▶ [Dataset entries]
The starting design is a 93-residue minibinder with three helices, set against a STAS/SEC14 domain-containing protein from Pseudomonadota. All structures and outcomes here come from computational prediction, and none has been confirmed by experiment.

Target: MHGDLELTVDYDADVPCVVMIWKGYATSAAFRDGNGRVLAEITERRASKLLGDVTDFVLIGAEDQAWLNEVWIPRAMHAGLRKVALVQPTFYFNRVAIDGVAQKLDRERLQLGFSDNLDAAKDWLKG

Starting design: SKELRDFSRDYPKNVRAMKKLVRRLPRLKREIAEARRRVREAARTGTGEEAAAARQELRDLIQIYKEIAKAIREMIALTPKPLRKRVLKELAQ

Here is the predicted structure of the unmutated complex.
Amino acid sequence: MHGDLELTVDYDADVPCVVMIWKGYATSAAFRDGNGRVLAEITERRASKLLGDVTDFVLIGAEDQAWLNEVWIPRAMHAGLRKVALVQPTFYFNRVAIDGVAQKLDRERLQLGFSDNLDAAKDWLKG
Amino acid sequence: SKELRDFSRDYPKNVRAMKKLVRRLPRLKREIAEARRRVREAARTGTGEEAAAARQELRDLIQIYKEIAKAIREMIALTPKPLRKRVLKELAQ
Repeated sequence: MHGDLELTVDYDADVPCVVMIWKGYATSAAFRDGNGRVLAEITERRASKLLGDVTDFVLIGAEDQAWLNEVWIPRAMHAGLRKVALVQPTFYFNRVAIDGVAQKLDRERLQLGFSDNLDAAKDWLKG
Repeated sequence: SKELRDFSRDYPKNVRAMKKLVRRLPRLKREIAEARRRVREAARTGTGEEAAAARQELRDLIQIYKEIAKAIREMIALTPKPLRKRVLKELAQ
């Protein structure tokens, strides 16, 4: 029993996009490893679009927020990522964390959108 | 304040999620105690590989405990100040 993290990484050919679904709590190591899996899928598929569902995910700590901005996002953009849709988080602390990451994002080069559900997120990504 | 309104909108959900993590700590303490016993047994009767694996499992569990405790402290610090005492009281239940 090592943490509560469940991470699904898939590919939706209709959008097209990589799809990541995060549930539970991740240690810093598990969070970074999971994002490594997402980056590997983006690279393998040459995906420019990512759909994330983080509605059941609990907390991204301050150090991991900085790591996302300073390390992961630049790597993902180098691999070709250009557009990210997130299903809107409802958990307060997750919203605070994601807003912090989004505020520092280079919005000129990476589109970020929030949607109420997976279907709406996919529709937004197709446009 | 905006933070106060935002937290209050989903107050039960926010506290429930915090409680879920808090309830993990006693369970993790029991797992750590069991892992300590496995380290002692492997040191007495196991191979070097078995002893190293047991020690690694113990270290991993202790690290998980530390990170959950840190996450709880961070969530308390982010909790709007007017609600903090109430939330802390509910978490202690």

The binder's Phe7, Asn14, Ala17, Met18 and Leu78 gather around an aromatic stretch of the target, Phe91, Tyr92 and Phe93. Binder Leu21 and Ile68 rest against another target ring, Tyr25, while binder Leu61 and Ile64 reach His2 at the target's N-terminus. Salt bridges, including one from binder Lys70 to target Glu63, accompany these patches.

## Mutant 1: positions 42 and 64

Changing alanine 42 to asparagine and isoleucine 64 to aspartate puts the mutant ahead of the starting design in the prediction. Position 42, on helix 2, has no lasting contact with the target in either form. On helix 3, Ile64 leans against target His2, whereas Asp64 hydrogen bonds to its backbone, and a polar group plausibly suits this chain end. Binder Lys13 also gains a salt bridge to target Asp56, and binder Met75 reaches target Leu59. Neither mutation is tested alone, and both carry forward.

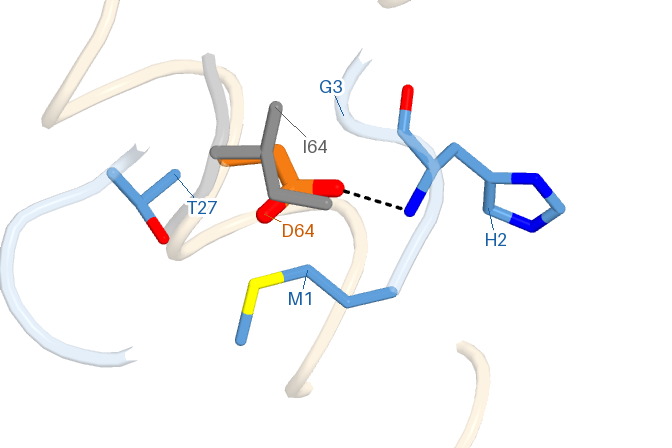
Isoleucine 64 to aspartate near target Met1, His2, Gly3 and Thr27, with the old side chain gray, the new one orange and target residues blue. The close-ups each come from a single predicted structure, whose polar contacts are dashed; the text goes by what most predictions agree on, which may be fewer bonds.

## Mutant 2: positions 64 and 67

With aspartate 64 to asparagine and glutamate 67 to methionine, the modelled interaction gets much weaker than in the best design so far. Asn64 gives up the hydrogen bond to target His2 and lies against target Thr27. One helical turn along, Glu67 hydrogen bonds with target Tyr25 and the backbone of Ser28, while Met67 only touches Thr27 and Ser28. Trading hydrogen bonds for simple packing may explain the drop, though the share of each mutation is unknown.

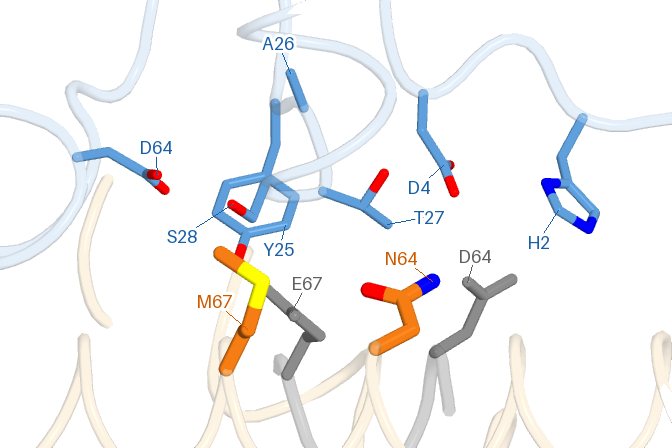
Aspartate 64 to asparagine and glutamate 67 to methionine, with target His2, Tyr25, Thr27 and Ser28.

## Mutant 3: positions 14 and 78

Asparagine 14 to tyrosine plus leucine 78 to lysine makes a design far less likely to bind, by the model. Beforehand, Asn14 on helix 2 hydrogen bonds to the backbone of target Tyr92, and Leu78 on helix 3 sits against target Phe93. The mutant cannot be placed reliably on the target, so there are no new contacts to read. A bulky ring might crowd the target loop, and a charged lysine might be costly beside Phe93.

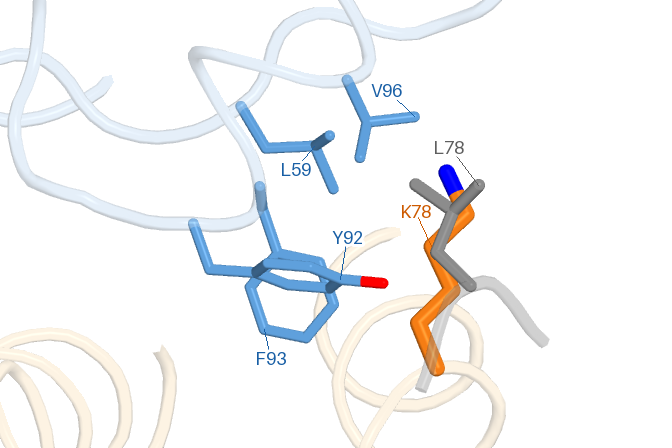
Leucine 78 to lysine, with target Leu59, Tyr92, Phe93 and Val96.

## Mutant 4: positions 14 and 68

▶ [Goal of the exercise] Above are the records. Identify each line that contains the word "lysine".

▶ [Result]
Asparagine 14 to tyrosine plus leucine 78 to lysine makes a design far less likely to bind, by the model. Beforehand, Asn14 on helix 2 hydrogen bonds to the backbone of target Tyr92, and Leu78 on helix 3 sits against target Phe93. The mutant cannot be placed reliably on the target, so there are no new contacts to read. A bulky ring might crowd the target loop, and a charged lysine might be costly beside Phe93.
Leucine 78 to lysine, with target Leu59, Tyr92, Phe93 and Val96.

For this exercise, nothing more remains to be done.